Data items:
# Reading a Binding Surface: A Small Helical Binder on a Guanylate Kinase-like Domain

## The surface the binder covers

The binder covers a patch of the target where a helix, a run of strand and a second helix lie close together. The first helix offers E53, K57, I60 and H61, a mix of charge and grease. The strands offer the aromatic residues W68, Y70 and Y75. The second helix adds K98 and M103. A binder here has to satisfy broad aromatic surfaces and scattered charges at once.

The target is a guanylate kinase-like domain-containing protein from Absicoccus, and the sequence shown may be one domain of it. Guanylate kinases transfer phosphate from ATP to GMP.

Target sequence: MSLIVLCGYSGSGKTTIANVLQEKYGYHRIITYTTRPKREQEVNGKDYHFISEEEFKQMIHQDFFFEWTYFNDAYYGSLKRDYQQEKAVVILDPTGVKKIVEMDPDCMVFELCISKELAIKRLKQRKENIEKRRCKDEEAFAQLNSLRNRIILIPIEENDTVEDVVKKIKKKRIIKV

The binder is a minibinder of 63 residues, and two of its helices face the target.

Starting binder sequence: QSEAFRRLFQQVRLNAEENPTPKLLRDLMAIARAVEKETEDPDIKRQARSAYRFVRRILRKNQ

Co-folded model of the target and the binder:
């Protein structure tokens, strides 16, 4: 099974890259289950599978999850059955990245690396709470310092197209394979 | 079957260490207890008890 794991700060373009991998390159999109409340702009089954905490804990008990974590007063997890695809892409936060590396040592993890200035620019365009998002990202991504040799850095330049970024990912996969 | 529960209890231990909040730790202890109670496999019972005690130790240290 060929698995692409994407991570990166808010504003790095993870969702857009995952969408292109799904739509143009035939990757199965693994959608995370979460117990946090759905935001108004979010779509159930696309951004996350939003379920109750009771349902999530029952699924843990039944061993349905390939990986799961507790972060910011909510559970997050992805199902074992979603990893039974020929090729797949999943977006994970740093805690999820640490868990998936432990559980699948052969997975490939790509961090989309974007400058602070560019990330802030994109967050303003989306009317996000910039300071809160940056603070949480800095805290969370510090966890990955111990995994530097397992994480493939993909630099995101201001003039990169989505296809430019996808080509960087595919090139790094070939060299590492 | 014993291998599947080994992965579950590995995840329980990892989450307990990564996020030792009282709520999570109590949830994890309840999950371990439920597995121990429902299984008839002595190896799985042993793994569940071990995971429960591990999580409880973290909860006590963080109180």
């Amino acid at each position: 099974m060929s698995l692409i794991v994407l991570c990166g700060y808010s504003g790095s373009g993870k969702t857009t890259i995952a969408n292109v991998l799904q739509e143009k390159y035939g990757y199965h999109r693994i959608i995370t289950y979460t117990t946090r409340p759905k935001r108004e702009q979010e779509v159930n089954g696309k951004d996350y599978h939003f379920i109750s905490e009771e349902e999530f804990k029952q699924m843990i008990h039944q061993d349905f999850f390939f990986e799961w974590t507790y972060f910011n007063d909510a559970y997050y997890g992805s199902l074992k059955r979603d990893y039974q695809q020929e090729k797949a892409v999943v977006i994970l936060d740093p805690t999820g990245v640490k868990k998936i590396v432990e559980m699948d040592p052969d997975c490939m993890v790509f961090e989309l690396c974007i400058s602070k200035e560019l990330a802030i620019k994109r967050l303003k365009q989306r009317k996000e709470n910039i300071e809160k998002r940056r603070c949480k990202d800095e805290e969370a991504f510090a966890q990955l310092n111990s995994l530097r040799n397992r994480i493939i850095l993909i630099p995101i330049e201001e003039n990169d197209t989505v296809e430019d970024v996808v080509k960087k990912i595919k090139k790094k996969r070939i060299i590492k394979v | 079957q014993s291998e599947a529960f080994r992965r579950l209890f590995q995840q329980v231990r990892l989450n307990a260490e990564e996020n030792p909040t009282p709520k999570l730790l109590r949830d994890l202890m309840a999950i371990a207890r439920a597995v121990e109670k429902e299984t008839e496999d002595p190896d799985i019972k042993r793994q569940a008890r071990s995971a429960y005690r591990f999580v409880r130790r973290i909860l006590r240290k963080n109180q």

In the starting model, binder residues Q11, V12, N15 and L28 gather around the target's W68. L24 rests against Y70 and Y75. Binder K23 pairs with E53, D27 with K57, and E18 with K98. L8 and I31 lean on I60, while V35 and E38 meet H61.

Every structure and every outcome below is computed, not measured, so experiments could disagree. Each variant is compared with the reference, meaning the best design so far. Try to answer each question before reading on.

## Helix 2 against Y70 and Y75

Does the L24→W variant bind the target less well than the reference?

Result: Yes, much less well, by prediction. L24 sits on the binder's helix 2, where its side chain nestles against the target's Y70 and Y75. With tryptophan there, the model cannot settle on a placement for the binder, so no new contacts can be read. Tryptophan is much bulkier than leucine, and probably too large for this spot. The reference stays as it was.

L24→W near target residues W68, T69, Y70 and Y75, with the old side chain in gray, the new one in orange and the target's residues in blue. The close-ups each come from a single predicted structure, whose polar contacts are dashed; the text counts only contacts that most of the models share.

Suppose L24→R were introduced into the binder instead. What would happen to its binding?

> [WHAT TO PRODUCE]
Word for word, transcribe all of the entries shown above.

> [TASK RESPONSE]
# Reading a Binding Surface: A Small Helical Binder on a Guanylate Kinase-like Domain

## The surface the binder covers

The binder covers a patch of the target where a helix, a run of strand and a second helix lie close together. The first helix offers E53, K57, I60 and H61, a mix of charge and grease. The strands offer the aromatic residues W68, Y70 and Y75. The second helix adds K98 and M103. A binder here has to satisfy broad aromatic surfaces and scattered charges at once.

The target is a guanylate kinase-like domain-containing protein from Absicoccus, and the sequence shown may be one domain of it. Guanylate kinases transfer phosphate from ATP to GMP.

Target sequence: MSLIVLCGYSGSGKTTIANVLQEKYGYHRIITYTTRPKREQEVNGKDYHFISEEEFKQMIHQDFFFEWTYFNDAYYGSLKRDYQQEKAVVILDPTGVKKIVEMDPDCMVFELCISKELAIKRLKQRKENIEKRRCKDEEAFAQLNSLRNRIILIPIEENDTVEDVVKKIKKKRIIKV

The binder is a minibinder of 63 residues, and two of its helices face the target.

Starting binder sequence: QSEAFRRLFQQVRLNAEENPTPKLLRDLMAIARAVEKETEDPDIKRQARSAYRFVRRILRKNQ

Co-folded model of the target and the binder:
């Protein structure tokens, strides 16, 4: 099974890259289950599978999850059955990245690396709470310092197209394979 | 079957260490207890008890 794991700060373009991998390159999109409340702009089954905490804990008990974590007063997890695809892409936060590396040592993890200035620019365009998002990202991504040799850095330049970024990912996969 | 529960209890231990909040730790202890109670496999019972005690130790240290 060929698995692409994407991570990166808010504003790095993870969702857009995952969408292109799904739509143009035939990757199965693994959608995370979460117990946090759905935001108004979010779509159930696309951004996350939003379920109750009771349902999530029952699924843990039944061993349905390939990986799961507790972060910011909510559970997050992805199902074992979603990893039974020929090729797949999943977006994970740093805690999820640490868990998936432990559980699948052969997975490939790509961090989309974007400058602070560019990330802030994109967050303003989306009317996000910039300071809160940056603070949480800095805290969370510090966890990955111990995994530097397992994480493939993909630099995101201001003039990169989505296809430019996808080509960087595919090139790094070939060299590492 | 014993291998599947080994992965579950590995995840329980990892989450307990990564996020030792009282709520999570109590949830994890309840999950371990439920597995121990429902299984008839002595190896799985042993793994569940071990995971429960591990999580409880973290909860006590963080109180």
């Amino acid at each position: 099974m060929s698995l692409i794991v994407l991570c990166g700060y808010s504003g790095s373009g993870k969702t857009t890259i995952a969408n292109v991998l799904q739509e143009k390159y035939g990757y199965h999109r693994i959608i995370t289950y979460t117990t946090r409340p759905k935001r108004e702009q979010e779509v159930n089954g696309k951004d996350y599978h939003f379920i109750s905490e009771e349902e999530f804990k029952q699924m843990i008990h039944q061993d349905f999850f390939f990986e799961w974590t507790y972060f910011n007063d909510a559970y997050y997890g992805s199902l074992k059955r979603d990893y039974q695809q020929e090729k797949a892409v999943v977006i994970l936060d740093p805690t999820g990245v640490k868990k998936i590396v432990e559980m699948d040592p052969d997975c490939m993890v790509f961090e989309l690396c974007i400058s602070k200035e560019l990330a802030i620019k994109r967050l303003k365009q989306r009317k996000e709470n910039i300071e809160k998002r940056r603070c949480k990202d800095e805290e969370a991504f510090a966890q990955l310092n111990s995994l530097r040799n397992r994480i493939i850095l993909i630099p995101i330049e201001e003039n990169d197209t989505v296809e430019d970024v996808v080509k960087k990912i595919k090139k790094k996969r070939i060299i590492k394979v | 079957q014993s291998e599947a529960f080994r992965r579950l209890f590995q995840q329980v231990r990892l989450n307990a260490e990564e996020n030792p909040t009282p709520k999570l730790l109590r949830d994890l202890m309840a999950i371990a207890r439920a597995v121990e109670k429902e299984t008839e496999d002595p190896d799985i019972k042993r793994q569940a008890r071990s995971a429960y005690r591990f999580v409880r130790r973290i909860l006590r240290k963080n109180q």

In the starting model, binder residues Q11, V12, N15 and L28 gather around the target's W68. L24 rests against Y70 and Y75. Binder K23 pairs with E53, D27 with K57, and E18 with K98. L8 and I31 lean on I60, while V35 and E38 meet H61.

Every structure and every outcome below is computed, not measured, so experiments could disagree. Each variant is compared with the reference, meaning the best design so far. Try to answer each question before reading on.

## Helix 2 against Y70 and Y75

Does the L24→W variant bind the target less well than the reference?

Result: Yes, much less well, by prediction. L24 sits on the binder's helix 2, where its side chain nestles against the target's Y70 and Y75. With tryptophan there, the model cannot settle on a placement for the binder, so no new contacts can be read. Tryptophan is much bulkier than leucine, and probably too large for this spot. The reference stays as it was.

L24→W near target residues W68, T69, Y70 and Y75, with the old side chain in gray, the new one in orange and the target's residues in blue. The close-ups each come from a single predicted structure, whose polar contacts are dashed; the text counts only contacts that most of the models share.

Suppose L24→R were introduced into the binder instead. What would happen to its binding?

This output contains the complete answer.